◆ Brief ◆
From the data below, retype exactly the lines starting with the one that contains "Y59→F with target V57 and Y60." and ending with the one that contains "Can histidine and", both included.

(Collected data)
+--

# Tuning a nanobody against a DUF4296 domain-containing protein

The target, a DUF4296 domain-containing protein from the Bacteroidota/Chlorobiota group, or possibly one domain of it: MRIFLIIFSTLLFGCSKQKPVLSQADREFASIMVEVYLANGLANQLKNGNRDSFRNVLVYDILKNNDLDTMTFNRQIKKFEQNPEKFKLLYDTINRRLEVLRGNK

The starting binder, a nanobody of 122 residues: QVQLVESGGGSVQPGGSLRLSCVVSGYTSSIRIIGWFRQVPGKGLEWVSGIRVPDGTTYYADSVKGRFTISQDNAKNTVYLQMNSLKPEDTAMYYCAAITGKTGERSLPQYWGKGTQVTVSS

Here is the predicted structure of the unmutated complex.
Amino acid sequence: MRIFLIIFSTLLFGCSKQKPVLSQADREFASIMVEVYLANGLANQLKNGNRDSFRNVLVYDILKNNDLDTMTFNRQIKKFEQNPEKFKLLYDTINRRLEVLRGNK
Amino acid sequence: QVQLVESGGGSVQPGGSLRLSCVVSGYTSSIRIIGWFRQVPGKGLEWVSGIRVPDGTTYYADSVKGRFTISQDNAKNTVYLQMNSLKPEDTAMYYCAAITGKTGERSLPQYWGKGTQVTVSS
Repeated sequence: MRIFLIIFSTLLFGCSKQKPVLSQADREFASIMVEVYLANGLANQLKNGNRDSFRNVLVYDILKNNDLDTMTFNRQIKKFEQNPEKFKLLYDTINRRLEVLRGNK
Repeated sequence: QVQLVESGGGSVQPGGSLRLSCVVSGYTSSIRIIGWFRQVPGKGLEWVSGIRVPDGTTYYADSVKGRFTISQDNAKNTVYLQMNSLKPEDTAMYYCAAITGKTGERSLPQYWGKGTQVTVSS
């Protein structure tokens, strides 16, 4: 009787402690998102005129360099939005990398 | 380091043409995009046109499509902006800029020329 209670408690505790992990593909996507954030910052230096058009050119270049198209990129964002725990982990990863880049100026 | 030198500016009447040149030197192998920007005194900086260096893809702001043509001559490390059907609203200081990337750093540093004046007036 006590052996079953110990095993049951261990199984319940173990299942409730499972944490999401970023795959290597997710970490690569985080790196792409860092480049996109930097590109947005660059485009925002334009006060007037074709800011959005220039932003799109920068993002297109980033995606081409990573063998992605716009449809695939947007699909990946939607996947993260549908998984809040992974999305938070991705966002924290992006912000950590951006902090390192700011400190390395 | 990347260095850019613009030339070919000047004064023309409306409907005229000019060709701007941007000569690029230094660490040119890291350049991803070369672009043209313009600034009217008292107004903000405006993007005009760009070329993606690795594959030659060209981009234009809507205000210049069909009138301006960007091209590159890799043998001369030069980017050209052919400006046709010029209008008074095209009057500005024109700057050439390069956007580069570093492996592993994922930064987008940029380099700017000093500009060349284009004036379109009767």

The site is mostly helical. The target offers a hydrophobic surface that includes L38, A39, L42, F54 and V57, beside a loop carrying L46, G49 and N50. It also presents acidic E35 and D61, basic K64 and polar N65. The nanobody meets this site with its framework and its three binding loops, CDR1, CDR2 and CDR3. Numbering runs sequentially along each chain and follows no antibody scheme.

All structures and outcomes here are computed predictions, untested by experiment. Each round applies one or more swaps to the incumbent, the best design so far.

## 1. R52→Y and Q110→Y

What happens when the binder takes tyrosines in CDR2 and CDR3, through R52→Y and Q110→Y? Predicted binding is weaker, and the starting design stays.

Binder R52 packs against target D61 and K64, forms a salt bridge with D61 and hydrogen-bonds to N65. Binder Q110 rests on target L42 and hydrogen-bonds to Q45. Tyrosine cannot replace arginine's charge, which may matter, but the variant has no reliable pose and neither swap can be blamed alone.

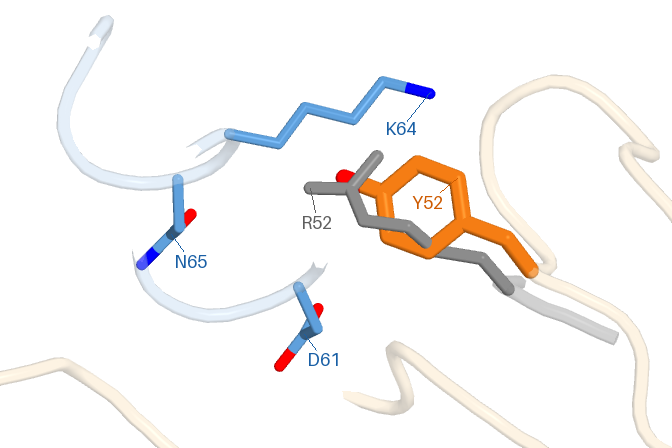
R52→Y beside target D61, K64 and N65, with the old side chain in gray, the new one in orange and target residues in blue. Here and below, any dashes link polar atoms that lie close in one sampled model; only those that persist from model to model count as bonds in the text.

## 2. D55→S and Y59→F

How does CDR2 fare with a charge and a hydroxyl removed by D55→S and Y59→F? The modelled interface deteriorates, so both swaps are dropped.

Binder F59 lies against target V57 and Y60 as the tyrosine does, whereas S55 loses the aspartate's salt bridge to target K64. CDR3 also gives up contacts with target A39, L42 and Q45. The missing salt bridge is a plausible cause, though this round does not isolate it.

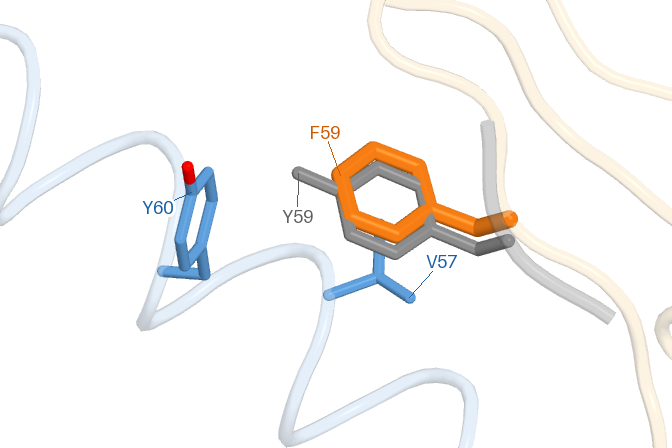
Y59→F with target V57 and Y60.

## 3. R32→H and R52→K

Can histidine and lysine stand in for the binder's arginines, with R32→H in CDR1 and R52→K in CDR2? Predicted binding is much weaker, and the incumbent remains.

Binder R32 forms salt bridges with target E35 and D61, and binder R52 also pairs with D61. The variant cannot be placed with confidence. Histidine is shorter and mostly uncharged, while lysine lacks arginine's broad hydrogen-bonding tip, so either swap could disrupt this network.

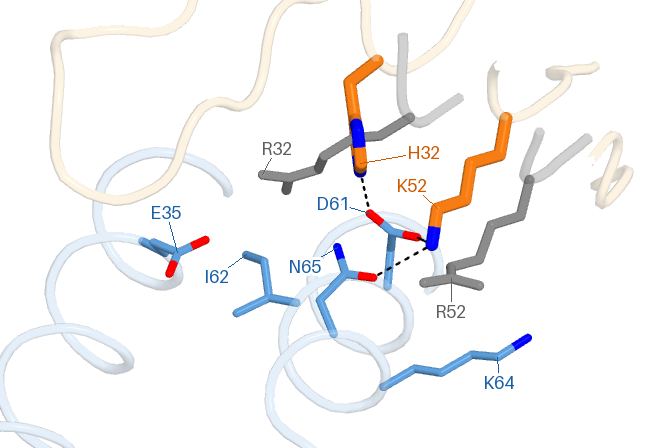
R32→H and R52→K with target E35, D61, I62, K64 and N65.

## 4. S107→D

+--

◆ Your response ◆
Y59→F with target V57 and Y60.

## 3. R32→H and R52→K

Can histidine and lysine stand in for the binder's arginines, with R32→H in CDR1 and R52→K in CDR2? Predicted binding is much weaker, and the incumbent remains.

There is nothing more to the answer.